冯钰:千夜旅游倒闭输在早期股权分配

  9月初,有人发现千夜旅游网站显示业务全面停止。千夜旅游也对此发出公告,称从9月1日开始,千夜旅游会员中心、呼叫中心停止运营,机票改期、退票相关业务停止受理。

  2013年5月30日,千夜旅游与中关村兴业投资签署协议,获得1千万投资,估值达到5000万。但为何仅仅一年多就出现团队解散、业务停止的状况?

  其实,千夜旅游的创始团队挺不错的:三个创始人,邸烁曾任谷歌技术总监,曹宇曾任微软、百度等设计师,是国内UI/UE设计界资深设计专家,冯钰则是在联想工作了10年的资深项目管理专家,具有多年投资分析和项目管理经验。

  再看方向,从C2B反向定制模式到B2B加金融平台,据冯钰称公司在解散时已经有营收,账面到最后仍有100多万。

  记者采访了已经重新开始创业的冯钰,他向我们还原了千夜旅游倒闭的真相及运营千夜旅游三年多来的思考。

  

  不断试错

  千夜旅游成立于2011年8月份,一开始我们花了半年时间寻找方向,也看了很多行业,最早我们想做数字出版平台,也做了很多准备,但后来发现在中国做出版这个行业,受到很多政策限制,最后只能卖给出版社。在这个过程中我们接触了很多旅游的人,觉得旅游这个行业机会很大,现金流不错,盘子够大。

  确定方向后,我们又花了半年的时间做产品,网站10月份之前上线,10月份之后我们开始谈融资。当时我们的方向是规模化定制,即反向定制加智能规划这个概念。我们在融资前做了很多调查,花了半年的时间把所有的旅游方式都试过,导游P2P、智能定制、尾单、小包团等,基本上能看到的主流旅游形式我们都去试了,最后发现2C很难做。因为2C最大的问题是每个用户的需求完全不一样:同样一个团,同样一个导游,同样的服务,不同的用户都有不同的反应。

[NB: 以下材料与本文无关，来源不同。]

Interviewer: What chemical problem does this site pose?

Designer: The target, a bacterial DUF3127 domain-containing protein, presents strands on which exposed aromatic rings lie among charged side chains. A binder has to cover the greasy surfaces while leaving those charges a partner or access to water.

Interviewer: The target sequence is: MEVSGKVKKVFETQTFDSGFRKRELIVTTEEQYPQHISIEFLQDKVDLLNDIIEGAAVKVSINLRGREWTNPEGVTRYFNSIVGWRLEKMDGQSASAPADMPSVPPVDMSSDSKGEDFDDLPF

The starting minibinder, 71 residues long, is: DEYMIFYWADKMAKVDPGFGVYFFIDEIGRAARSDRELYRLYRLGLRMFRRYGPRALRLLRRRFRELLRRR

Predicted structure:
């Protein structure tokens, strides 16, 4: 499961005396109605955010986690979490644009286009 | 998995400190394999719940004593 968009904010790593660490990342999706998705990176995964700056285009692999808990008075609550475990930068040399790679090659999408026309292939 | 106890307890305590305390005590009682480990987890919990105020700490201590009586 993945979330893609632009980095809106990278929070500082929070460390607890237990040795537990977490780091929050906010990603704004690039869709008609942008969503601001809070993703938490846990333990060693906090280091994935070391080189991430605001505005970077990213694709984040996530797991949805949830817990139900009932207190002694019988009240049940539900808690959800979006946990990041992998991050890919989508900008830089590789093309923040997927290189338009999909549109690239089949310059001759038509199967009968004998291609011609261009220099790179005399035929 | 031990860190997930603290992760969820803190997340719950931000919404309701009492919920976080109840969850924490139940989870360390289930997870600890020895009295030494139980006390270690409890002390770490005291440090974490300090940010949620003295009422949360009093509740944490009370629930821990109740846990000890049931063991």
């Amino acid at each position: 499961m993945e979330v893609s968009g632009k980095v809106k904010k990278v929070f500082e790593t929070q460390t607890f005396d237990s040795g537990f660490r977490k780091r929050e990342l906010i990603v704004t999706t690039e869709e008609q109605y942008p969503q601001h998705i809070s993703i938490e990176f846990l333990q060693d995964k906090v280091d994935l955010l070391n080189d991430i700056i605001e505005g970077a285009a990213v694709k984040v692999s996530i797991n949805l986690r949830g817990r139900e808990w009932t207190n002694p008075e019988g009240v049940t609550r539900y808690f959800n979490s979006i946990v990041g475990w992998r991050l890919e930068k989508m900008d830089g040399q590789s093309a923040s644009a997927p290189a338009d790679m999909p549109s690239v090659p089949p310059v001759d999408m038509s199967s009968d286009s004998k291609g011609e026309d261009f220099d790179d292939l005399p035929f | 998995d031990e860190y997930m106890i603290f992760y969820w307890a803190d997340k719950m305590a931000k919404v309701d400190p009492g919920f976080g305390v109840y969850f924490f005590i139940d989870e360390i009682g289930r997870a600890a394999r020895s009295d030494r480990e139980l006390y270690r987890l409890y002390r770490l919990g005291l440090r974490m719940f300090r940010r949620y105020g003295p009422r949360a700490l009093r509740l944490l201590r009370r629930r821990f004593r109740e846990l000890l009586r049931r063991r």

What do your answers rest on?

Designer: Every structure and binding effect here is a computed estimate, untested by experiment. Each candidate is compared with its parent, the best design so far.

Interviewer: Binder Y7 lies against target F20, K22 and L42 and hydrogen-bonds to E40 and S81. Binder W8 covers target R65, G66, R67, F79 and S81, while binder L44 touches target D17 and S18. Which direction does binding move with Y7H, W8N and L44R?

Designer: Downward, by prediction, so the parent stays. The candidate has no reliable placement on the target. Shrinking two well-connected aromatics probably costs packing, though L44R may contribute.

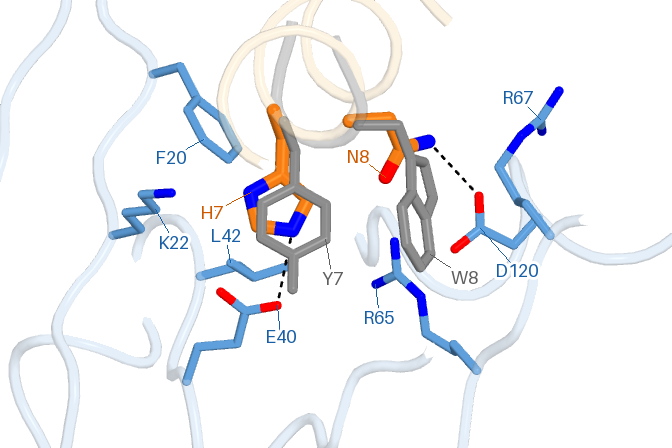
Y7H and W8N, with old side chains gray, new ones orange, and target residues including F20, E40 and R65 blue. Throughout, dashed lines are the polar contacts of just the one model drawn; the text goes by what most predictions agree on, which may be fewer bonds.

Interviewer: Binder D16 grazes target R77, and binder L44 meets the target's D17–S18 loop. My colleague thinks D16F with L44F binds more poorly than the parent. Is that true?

  像纯自由行这件事,基本上导量不能做服务,做服务一定赔钱。给他规划了半天,你收他20%的服务费他根本不认,所以说旅游里面有很多模式都是不成立的。

  小包团也是一样,这件事效率非常低,你做大众没法做,只能做高端用户,一年做两百个用户,每个用户赚十万块钱,而不是说你今年做了十万用户,每个用户赚两百块钱。这个时候你会发现个性化不可能满足,太散了。

  个性化定制效率实在太低了,在这个用户上你花了他超过给你的利润的钱做服务,当你把价提上去之后发现根本没有人买单.一开始我们拿技术这个方式做这个东西,后来发现也走不通。我最后反思这件事需要针对特定的用户群去做。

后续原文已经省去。